» **Task item**: Copying exactly, give the lines in the material below from the one with "The target's site" to the one with "3. E5Q, A16L", ends included, and nothing besides.

Segment Start: Records shown

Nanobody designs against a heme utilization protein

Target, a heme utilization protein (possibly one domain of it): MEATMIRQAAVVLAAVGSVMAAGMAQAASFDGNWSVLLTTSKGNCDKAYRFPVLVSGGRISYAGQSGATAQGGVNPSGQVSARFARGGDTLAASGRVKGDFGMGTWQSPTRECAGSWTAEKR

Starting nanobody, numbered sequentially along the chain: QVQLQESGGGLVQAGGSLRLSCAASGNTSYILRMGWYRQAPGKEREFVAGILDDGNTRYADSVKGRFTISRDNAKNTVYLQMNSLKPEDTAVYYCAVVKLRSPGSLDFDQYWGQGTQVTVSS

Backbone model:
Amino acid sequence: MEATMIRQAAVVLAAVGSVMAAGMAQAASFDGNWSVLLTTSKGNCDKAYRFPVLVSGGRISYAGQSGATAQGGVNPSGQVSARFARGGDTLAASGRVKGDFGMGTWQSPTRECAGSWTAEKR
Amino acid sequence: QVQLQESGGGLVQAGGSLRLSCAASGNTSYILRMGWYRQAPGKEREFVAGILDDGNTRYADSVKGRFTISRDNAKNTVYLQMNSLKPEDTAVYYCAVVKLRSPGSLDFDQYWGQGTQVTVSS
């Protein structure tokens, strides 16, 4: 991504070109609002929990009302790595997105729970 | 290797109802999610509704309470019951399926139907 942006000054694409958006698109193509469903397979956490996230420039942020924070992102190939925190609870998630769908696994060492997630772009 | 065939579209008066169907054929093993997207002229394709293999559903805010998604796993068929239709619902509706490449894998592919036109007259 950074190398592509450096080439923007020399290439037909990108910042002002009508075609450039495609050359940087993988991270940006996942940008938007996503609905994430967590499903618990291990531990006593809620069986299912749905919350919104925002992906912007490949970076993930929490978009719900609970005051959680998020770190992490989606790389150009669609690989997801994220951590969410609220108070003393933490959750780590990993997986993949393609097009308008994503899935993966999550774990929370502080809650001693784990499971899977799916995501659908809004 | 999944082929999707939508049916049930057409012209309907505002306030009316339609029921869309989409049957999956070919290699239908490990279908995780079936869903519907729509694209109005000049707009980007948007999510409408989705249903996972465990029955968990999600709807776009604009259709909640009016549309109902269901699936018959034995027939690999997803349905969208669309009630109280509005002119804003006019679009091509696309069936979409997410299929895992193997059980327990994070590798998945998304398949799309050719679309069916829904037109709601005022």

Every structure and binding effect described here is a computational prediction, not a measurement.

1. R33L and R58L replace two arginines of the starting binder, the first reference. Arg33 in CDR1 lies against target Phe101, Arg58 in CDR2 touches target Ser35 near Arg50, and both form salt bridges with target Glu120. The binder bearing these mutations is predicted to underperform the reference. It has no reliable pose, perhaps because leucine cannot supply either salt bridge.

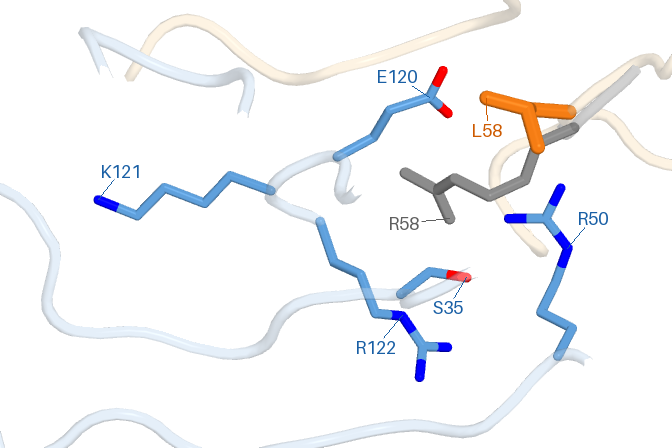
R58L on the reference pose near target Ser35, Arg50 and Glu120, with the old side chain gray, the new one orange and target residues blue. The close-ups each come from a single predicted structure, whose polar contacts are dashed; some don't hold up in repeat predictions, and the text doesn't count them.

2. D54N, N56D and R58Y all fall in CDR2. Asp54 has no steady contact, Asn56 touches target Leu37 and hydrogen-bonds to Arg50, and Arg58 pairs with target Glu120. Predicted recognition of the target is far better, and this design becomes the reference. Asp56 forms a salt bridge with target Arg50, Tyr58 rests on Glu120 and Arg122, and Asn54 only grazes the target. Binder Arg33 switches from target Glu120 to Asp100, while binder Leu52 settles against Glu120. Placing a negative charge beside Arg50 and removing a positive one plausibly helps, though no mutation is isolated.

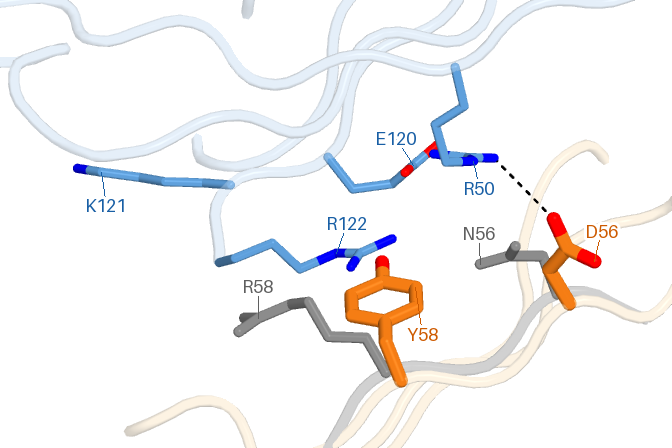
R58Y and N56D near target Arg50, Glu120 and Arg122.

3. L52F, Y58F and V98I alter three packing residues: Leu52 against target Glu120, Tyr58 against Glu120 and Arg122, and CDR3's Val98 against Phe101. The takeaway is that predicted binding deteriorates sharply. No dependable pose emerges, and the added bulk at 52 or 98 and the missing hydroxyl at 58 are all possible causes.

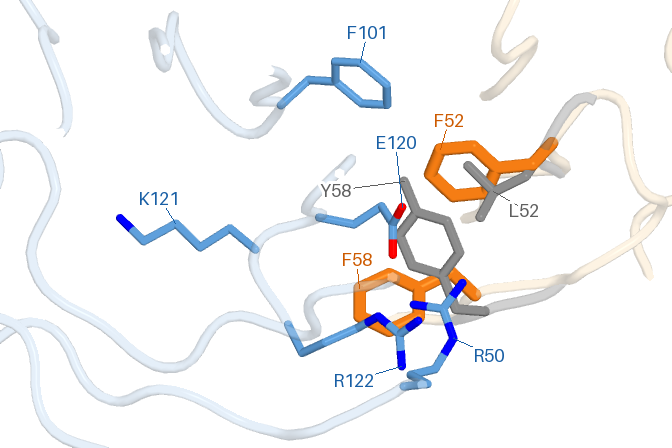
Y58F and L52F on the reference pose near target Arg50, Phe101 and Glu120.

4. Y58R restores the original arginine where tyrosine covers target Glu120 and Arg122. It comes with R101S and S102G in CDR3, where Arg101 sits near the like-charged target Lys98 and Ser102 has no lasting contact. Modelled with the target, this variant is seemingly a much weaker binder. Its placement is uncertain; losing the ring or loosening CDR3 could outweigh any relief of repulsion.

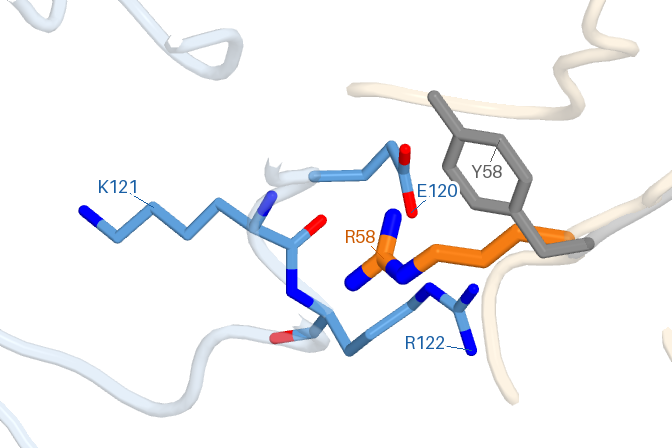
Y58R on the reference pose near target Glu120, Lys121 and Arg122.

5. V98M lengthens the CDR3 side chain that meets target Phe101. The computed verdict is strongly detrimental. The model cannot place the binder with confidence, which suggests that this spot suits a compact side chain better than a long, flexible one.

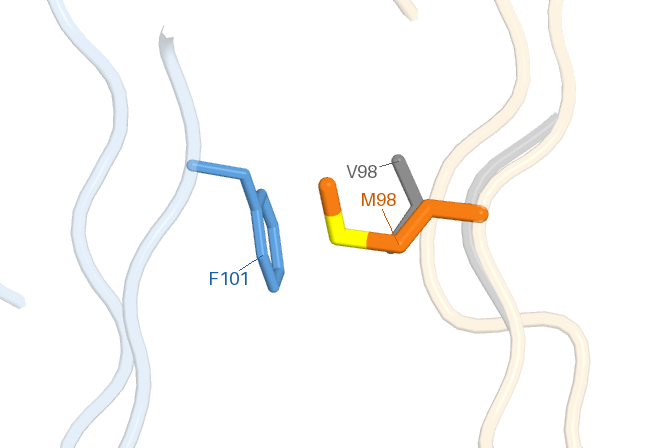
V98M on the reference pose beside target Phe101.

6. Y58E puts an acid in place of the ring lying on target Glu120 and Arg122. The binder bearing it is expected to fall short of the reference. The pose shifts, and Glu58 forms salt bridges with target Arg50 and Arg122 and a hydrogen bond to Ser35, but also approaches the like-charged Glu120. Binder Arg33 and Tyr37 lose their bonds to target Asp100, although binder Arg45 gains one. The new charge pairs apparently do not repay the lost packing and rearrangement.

Segment End: Records shown
Segment Start: Records shown

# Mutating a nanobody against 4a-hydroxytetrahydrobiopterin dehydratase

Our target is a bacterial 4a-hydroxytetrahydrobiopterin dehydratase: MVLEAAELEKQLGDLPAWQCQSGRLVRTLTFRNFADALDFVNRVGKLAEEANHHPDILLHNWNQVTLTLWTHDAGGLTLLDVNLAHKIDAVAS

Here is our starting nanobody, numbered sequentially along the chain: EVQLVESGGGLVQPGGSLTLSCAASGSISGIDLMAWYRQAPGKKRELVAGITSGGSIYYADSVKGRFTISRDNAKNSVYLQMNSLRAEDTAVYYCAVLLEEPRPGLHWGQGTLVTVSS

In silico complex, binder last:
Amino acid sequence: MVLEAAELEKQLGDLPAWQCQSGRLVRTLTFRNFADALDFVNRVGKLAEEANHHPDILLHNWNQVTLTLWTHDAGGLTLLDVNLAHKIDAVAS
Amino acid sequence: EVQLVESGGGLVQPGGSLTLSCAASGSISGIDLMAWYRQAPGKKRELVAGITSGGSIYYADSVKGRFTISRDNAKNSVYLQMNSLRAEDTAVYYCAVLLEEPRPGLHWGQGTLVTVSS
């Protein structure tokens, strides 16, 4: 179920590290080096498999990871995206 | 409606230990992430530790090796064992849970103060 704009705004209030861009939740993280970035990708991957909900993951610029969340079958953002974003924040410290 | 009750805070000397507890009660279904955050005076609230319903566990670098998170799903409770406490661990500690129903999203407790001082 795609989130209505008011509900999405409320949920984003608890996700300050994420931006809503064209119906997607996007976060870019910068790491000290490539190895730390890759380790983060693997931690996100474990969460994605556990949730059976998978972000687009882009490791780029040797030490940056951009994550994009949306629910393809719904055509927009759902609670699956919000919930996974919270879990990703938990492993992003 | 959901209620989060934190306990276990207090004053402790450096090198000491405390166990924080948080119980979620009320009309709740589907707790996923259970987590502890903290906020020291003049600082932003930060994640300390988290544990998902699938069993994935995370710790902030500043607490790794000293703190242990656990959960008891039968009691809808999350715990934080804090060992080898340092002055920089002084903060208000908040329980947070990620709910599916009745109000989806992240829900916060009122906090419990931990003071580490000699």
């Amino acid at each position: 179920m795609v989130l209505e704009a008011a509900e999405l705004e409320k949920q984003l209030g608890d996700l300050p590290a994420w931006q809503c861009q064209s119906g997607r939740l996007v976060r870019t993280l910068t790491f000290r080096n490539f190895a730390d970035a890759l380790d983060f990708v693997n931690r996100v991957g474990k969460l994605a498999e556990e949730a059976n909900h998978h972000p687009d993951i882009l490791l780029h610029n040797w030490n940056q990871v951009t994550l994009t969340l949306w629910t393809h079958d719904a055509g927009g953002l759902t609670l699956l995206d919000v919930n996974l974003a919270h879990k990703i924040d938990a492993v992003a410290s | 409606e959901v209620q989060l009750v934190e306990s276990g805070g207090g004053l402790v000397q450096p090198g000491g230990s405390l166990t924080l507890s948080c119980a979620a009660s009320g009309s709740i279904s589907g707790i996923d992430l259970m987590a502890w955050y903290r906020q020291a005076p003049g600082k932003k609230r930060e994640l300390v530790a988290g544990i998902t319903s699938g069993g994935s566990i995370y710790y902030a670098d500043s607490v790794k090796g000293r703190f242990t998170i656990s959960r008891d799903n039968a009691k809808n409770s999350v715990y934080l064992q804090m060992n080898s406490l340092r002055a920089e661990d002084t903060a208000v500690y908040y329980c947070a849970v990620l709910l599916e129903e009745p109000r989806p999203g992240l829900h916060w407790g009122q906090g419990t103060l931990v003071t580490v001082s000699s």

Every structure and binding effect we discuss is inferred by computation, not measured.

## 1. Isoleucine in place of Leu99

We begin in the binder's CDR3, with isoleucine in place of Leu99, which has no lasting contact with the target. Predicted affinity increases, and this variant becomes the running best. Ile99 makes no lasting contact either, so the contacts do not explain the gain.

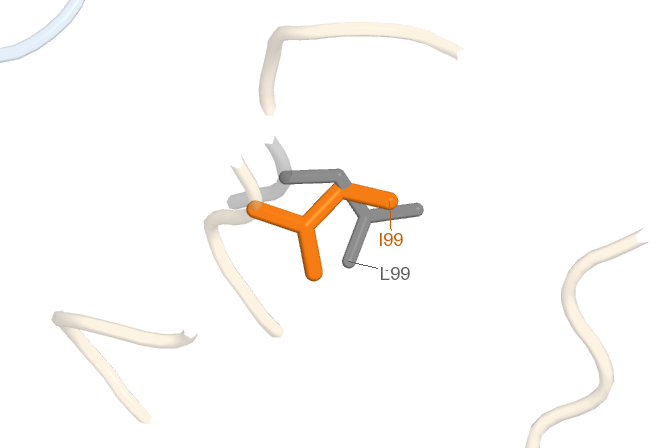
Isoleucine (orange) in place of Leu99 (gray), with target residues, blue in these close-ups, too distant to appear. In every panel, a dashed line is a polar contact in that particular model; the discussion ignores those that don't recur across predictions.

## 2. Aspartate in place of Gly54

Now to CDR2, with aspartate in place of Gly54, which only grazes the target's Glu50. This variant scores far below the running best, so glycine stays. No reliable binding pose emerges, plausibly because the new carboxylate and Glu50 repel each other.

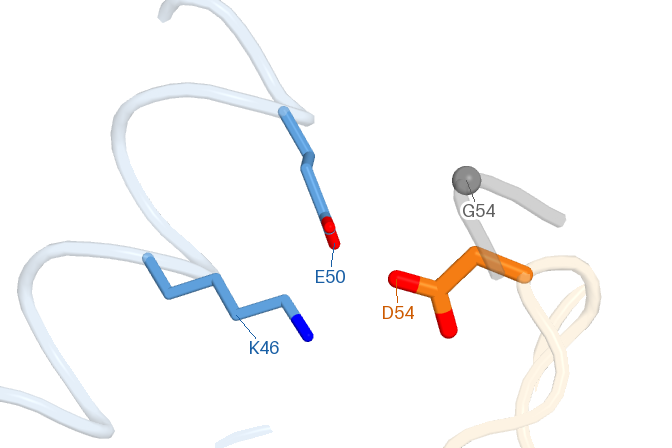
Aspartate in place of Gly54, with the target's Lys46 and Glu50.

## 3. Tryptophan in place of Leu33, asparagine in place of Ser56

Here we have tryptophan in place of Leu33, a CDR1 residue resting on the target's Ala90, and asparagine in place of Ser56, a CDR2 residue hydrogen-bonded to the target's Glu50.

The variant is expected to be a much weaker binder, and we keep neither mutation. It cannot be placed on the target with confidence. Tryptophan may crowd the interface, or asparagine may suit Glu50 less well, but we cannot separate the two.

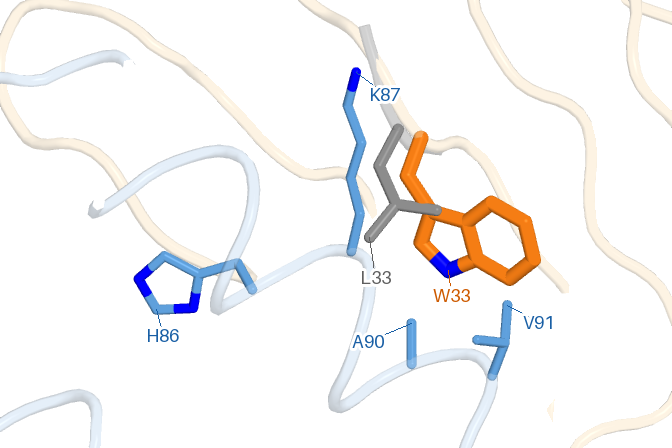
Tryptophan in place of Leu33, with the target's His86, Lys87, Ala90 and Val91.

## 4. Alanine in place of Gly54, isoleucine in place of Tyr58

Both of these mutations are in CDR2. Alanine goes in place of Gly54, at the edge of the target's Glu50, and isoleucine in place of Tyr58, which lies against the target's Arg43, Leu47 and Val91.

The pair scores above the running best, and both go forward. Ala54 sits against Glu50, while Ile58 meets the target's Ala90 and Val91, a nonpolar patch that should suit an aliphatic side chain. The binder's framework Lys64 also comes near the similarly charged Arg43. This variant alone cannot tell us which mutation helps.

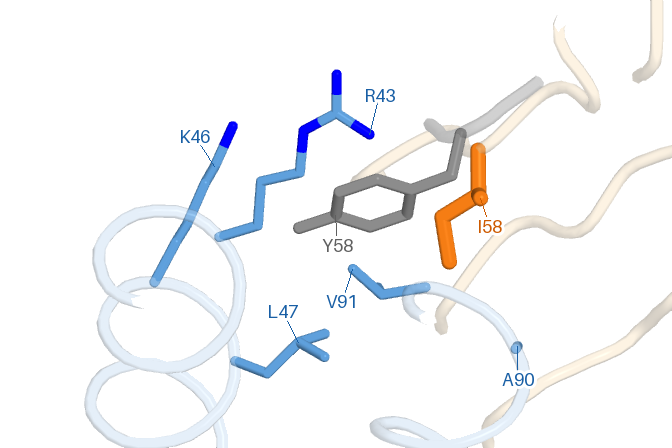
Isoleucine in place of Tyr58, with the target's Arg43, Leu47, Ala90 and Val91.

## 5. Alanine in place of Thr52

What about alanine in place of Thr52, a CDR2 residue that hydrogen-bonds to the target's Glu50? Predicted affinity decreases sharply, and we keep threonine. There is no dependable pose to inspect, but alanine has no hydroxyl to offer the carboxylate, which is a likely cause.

Segment End: Records shown
Segment Start: Records shown

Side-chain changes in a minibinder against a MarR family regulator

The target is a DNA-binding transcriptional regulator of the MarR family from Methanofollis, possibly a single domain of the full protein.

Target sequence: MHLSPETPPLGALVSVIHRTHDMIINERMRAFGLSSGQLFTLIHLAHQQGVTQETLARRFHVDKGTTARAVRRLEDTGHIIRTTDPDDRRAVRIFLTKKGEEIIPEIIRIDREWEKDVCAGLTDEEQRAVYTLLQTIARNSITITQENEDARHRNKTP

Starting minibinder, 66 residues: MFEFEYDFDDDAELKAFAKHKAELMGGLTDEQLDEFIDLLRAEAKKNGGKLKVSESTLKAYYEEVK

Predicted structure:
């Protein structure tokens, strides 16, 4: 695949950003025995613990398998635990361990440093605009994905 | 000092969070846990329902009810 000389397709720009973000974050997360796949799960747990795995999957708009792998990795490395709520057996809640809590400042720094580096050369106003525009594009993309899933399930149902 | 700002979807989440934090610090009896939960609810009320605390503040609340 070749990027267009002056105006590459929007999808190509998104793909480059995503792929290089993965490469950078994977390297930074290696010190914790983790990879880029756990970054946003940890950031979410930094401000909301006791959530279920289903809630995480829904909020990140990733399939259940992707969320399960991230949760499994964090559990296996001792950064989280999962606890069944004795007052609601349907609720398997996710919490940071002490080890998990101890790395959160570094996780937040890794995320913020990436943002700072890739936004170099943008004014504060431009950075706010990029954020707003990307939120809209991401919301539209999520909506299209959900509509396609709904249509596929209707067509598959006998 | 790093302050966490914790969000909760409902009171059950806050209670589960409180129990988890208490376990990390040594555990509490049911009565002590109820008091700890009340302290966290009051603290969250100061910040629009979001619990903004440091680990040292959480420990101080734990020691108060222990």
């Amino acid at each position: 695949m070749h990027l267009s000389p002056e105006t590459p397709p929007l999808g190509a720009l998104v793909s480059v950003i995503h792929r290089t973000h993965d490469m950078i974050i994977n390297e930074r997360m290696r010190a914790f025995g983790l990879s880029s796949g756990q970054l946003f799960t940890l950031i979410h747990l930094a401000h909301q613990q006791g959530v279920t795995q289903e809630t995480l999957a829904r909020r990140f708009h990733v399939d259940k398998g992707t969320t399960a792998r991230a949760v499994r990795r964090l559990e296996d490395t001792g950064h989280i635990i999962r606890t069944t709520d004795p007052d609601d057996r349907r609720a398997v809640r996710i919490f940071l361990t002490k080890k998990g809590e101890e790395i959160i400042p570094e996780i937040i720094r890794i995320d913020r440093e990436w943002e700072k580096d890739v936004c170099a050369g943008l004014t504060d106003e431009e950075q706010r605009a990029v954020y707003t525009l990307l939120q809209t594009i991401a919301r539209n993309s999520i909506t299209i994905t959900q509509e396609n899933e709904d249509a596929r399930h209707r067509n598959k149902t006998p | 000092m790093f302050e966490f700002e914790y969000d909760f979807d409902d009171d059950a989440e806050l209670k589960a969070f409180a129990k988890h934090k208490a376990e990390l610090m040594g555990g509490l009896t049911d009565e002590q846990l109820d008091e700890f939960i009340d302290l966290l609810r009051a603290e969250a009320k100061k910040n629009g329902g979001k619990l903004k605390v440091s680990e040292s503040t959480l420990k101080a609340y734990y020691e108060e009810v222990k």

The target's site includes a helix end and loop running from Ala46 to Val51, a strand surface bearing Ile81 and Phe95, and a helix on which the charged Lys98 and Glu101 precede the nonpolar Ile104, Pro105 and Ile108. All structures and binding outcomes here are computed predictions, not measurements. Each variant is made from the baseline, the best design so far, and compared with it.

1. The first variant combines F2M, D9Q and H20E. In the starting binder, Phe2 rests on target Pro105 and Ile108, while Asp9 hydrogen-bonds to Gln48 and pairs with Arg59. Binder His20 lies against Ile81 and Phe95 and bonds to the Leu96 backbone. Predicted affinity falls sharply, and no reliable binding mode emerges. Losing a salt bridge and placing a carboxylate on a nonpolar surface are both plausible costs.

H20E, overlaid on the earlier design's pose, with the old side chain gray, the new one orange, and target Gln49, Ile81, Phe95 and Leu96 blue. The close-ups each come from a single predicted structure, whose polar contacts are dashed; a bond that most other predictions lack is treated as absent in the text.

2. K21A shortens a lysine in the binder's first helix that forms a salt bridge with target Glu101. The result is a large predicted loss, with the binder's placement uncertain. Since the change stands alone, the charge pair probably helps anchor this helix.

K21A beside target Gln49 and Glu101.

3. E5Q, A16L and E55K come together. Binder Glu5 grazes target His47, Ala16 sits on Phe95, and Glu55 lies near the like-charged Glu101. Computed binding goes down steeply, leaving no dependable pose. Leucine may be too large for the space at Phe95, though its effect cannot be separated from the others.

Segment End: Records shown

» **Output for this exercise**:
The target's site includes a helix end and loop running from Ala46 to Val51, a strand surface bearing Ile81 and Phe95, and a helix on which the charged Lys98 and Glu101 precede the nonpolar Ile104, Pro105 and Ile108. All structures and binding outcomes here are computed predictions, not measurements. Each variant is made from the baseline, the best design so far, and compared with it.

1. The first variant combines F2M, D9Q and H20E. In the starting binder, Phe2 rests on target Pro105 and Ile108, while Asp9 hydrogen-bonds to Gln48 and pairs with Arg59. Binder His20 lies against Ile81 and Phe95 and bonds to the Leu96 backbone. Predicted affinity falls sharply, and no reliable binding mode emerges. Losing a salt bridge and placing a carboxylate on a nonpolar surface are both plausible costs.

H20E, overlaid on the earlier design's pose, with the old side chain gray, the new one orange, and target Gln49, Ile81, Phe95 and Leu96 blue. The close-ups each come from a single predicted structure, whose polar contacts are dashed; a bond that most other predictions lack is treated as absent in the text.

2. K21A shortens a lysine in the binder's first helix that forms a salt bridge with target Glu101. The result is a large predicted loss, with the binder's placement uncertain. Since the change stands alone, the charge pair probably helps anchor this helix.

K21A beside target Gln49 and Glu101.

3. E5Q, A16L and E55K come together. Binder Glu5 grazes target His47, Ala16 sits on Phe95, and Glu55 lies near the like-charged Glu101. Computed binding goes down steeply, leaving no dependable pose. Leucine may be too large for the space at Phe95, though its effect cannot be separated from the others.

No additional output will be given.